*** Data under study ***

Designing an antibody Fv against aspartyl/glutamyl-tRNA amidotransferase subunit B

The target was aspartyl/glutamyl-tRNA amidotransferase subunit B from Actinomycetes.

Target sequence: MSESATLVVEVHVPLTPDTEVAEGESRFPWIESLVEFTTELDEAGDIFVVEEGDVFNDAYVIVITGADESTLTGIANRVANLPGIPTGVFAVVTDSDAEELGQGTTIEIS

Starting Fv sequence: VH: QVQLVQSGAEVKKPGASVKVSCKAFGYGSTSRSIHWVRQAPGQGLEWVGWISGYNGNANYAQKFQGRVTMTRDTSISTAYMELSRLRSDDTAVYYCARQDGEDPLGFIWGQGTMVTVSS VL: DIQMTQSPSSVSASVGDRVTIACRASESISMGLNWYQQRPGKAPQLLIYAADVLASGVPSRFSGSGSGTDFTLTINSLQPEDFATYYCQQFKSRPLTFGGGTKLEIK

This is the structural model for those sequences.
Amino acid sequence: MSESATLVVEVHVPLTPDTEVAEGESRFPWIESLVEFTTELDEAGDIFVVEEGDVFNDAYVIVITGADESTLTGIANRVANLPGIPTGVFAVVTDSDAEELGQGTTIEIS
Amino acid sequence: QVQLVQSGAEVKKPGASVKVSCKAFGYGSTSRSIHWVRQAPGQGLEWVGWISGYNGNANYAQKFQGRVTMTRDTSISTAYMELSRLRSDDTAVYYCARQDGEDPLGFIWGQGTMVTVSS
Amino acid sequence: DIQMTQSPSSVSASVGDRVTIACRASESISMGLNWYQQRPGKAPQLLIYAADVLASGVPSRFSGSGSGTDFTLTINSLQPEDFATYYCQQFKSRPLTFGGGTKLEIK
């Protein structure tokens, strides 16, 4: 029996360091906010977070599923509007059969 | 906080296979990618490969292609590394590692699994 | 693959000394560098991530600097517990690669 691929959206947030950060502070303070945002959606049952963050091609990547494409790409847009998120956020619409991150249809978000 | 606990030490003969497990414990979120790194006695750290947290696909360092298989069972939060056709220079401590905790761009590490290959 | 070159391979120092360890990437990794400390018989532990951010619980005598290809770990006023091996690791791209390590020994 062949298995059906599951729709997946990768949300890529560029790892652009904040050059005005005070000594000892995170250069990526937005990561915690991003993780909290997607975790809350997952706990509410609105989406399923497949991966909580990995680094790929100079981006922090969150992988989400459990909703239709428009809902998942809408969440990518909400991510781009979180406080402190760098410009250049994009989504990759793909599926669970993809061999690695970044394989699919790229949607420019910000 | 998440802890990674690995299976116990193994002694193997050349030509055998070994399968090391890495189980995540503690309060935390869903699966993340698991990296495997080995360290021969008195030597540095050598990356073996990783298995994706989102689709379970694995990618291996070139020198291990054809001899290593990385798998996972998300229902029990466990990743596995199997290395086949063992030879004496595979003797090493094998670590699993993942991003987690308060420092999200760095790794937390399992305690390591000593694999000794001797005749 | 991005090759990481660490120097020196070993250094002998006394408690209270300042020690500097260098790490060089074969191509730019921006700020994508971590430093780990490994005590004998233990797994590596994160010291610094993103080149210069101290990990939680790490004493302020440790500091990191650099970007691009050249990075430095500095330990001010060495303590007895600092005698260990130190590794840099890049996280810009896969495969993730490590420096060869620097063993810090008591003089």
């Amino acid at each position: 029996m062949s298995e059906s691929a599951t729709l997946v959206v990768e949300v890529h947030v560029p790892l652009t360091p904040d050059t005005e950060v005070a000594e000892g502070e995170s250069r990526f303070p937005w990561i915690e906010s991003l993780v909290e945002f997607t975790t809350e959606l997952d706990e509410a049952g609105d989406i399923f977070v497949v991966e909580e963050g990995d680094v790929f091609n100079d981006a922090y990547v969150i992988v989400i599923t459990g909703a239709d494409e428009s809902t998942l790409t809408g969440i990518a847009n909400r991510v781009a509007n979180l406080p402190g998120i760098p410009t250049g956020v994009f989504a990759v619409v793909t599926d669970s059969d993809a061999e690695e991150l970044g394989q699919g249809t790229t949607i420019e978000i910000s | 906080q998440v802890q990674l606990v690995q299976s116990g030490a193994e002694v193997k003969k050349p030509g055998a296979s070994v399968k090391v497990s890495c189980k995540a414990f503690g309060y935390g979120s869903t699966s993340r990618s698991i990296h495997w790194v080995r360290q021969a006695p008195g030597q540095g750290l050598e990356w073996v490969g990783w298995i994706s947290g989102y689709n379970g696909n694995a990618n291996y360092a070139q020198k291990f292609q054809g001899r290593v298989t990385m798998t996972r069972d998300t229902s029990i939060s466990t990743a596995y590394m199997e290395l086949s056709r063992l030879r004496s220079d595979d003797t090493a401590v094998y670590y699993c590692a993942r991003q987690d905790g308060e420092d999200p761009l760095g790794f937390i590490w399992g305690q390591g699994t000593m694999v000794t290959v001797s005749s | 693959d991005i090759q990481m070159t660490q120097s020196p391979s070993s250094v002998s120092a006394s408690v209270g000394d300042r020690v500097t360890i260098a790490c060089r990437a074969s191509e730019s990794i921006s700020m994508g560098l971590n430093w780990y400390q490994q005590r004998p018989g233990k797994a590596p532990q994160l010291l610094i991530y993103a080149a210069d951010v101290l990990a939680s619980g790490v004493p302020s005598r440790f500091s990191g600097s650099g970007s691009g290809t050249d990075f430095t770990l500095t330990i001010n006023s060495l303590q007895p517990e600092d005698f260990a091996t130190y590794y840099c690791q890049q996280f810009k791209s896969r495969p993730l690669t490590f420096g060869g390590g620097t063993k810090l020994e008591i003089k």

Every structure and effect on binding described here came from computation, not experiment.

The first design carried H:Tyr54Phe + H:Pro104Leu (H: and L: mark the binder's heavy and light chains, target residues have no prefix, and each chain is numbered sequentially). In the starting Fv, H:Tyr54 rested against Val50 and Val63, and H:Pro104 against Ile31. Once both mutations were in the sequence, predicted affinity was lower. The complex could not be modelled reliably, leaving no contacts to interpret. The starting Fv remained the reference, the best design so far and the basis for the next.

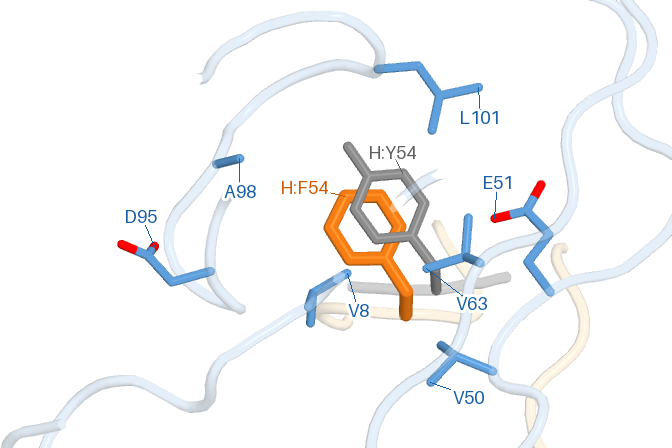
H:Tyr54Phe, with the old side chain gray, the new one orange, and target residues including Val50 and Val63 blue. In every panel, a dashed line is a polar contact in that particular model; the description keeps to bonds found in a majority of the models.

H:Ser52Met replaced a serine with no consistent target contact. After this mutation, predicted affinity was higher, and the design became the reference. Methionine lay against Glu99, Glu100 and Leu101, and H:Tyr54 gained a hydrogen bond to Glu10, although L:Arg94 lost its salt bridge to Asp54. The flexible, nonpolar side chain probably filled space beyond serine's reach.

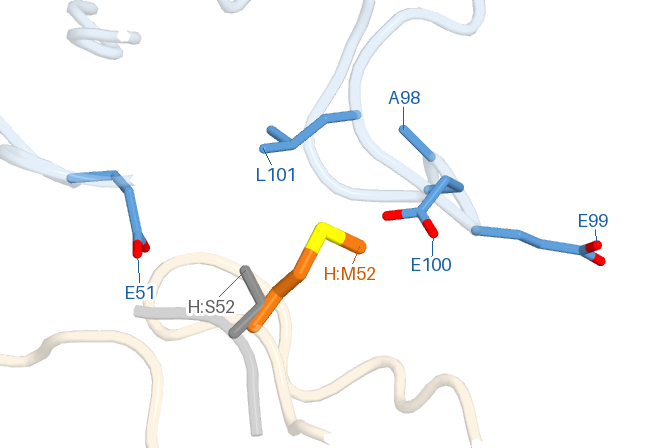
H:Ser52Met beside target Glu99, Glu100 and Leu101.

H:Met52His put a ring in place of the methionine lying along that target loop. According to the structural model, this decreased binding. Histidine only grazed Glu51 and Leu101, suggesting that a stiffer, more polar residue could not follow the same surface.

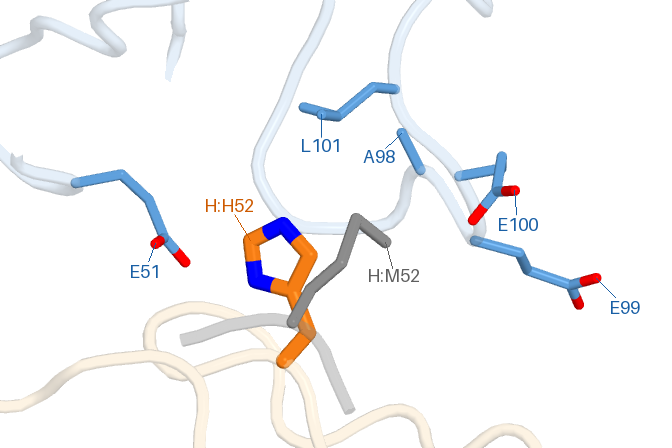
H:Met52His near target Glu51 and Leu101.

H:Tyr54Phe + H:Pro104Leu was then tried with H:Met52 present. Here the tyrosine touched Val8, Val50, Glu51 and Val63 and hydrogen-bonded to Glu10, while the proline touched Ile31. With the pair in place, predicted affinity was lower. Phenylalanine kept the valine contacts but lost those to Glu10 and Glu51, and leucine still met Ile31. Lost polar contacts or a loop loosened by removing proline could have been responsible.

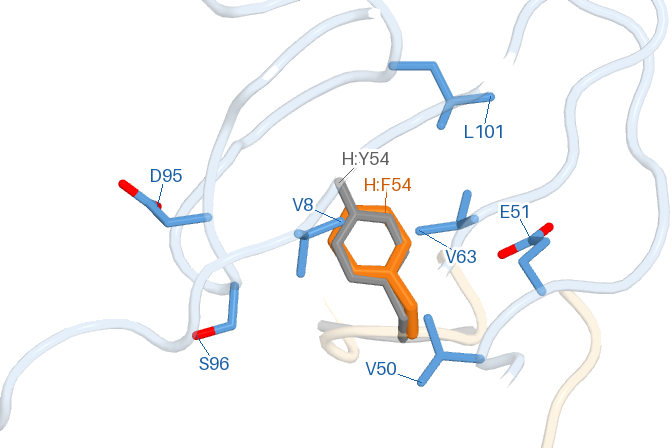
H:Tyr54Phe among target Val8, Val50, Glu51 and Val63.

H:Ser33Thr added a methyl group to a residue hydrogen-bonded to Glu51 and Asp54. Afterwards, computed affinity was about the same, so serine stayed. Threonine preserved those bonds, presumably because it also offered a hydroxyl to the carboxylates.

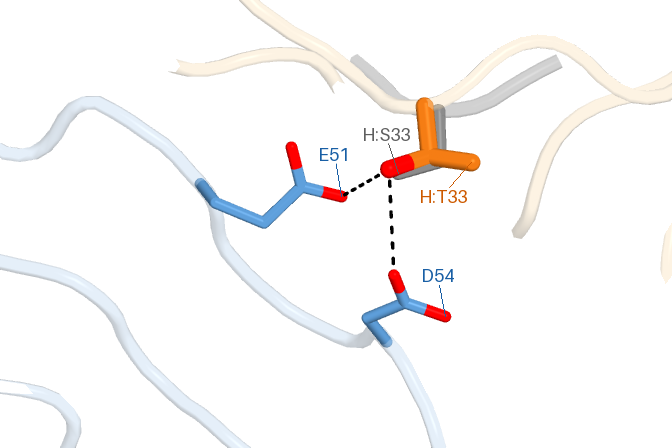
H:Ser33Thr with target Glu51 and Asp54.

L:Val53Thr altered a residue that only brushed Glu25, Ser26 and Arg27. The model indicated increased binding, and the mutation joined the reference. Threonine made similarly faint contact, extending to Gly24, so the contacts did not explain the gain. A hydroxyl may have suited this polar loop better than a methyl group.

*** End of Data under study ***

— Required work —
Repeat every line of the data word for word until you have repeated the line that contains "The target was", which is the last one to include.

— Answer —
Designing an antibody Fv against aspartyl/glutamyl-tRNA amidotransferase subunit B

The target was aspartyl/glutamyl-tRNA amidotransferase subunit B from Actinomycetes.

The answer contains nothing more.